At trial, District Judge Moss found the landlord liable.
£750 for the defective storage heaters and faulty hot water system for the period November 2007 to the end of March 2008 (equating to around 40 per cent of the rent for that period).
£3,750 for the intermittently functioning heating and hot water system from November 2008 to May 2011 (equating to approximately 30 per cent of the rent for that two-and-a-half year period);
£1,500 for the disrepair to the roof and the associated state of the ceilings upstairs and of the damp from late 2008 to late 2009 (equating to approximately 30 per cent of the rent for that year).

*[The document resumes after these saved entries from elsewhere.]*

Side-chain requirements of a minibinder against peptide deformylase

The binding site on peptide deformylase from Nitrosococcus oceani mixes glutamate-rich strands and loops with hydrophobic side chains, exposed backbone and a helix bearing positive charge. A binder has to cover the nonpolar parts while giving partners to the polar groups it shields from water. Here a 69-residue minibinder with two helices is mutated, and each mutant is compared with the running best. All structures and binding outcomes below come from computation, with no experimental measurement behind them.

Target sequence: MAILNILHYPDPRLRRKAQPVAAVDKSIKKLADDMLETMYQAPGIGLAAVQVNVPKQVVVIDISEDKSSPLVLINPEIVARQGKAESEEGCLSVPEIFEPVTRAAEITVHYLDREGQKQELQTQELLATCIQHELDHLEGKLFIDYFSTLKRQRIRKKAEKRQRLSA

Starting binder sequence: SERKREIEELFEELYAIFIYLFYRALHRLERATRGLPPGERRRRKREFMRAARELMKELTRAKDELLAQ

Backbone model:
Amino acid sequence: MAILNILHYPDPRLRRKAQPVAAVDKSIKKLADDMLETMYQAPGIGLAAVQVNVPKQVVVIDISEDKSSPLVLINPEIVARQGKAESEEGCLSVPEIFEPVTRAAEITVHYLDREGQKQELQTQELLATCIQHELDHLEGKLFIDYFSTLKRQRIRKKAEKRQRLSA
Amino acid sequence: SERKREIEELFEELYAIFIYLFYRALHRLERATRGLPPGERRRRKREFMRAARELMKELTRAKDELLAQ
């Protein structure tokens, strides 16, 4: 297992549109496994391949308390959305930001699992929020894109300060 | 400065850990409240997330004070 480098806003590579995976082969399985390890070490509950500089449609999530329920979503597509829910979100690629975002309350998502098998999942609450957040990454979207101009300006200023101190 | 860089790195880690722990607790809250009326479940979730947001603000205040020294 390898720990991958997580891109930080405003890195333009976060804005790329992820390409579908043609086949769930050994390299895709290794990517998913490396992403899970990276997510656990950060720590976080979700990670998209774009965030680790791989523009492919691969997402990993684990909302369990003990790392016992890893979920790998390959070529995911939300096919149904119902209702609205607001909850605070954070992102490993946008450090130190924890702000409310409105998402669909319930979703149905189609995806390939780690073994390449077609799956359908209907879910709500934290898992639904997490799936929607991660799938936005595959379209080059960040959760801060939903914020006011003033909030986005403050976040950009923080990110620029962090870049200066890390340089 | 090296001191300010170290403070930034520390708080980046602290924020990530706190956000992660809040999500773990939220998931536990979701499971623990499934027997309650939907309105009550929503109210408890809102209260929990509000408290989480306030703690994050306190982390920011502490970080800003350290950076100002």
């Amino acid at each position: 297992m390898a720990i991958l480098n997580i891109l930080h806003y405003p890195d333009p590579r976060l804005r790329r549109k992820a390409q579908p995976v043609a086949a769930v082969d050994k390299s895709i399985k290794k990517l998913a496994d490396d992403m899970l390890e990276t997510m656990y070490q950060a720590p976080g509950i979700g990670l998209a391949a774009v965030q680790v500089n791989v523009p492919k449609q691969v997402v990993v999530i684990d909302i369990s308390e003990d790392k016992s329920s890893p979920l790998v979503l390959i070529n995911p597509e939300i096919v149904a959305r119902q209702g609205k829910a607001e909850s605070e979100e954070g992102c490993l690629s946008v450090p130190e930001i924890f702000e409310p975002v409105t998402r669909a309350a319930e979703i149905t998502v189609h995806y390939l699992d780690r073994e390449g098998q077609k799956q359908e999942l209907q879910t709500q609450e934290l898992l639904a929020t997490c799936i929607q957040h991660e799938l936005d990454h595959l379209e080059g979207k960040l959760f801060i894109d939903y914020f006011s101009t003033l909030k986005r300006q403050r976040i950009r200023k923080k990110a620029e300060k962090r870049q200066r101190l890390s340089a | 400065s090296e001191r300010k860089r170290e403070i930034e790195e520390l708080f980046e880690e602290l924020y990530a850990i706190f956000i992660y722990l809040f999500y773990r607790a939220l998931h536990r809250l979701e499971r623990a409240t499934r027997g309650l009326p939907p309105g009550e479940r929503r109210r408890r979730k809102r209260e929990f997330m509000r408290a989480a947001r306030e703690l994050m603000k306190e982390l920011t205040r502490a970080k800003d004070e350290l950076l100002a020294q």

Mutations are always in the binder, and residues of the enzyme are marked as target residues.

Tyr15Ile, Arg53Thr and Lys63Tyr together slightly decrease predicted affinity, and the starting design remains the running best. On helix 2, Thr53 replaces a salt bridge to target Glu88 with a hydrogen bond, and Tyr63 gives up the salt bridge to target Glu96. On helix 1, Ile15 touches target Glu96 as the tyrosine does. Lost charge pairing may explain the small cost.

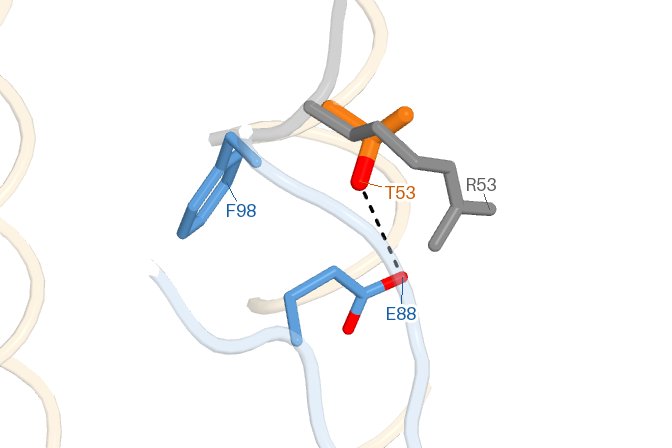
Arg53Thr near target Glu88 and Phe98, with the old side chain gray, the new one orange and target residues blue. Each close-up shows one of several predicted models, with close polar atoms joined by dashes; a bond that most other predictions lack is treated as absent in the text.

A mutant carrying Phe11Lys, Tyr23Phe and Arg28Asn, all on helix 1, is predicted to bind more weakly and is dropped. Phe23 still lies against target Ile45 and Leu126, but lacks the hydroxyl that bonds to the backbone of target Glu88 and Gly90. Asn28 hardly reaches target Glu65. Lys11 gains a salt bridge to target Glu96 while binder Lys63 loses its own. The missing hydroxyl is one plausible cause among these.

£2,500 for the leaks and dampness between the end of 2009 until the end of 2010 when the position worsened significantly and the claimant had to sleep downstairs and was unable to use the upstairs of the property (equating to approximately 50 per cent of the rent for that year).
(In total, between the end of 2008 and the end of 2009 general damages of approximately 60 per cent of rent. For the period from the end of 2009 to the end of 2010 general damages of approximately 80 per cent of rent).
£850 for the aggravation of asthma by the conditions of the property, the aggravation being to the extent of 20 per cent.
£1,250 in special damages.
it is good to see a greater adoption of the English Churches v Shine approach of a notional reduction of rent. For social tenants, whose rents have risen considerably, this makes more sense than the old Wallace tariff, as well as making sense in law.
There also seems to be a greater consistency of awards than in previous years, though as Wade v Dormeuil shows, there are District Judges willing to entertain nonsense arguments – not giving up a tenancy cannot be a failure to mitigate loss.
Leasehold disrepair will be a growing trend, certainly I have quite a few case, but there are uniqoe issues. While the damages will be higher, based on notional open market rental value (Earle v Charalambous) and potentially for a 12 year period, there will be the potential for a proportion of the costs of work to be recharged to the leaseholder. This needs to be dealt with, and I suspect many practitioners won’t know how.
Legal aid is all but unavailable, except for counterclaims to rent arrears possession claims. Legal Aid will only cover an order for works for urgent, health threatening, defects, not a damages claim. The flip side of this, for defendants, is that they should be aware that a claim funded by a CFA means that the Claimant’s solicitors are pretty confident about their case.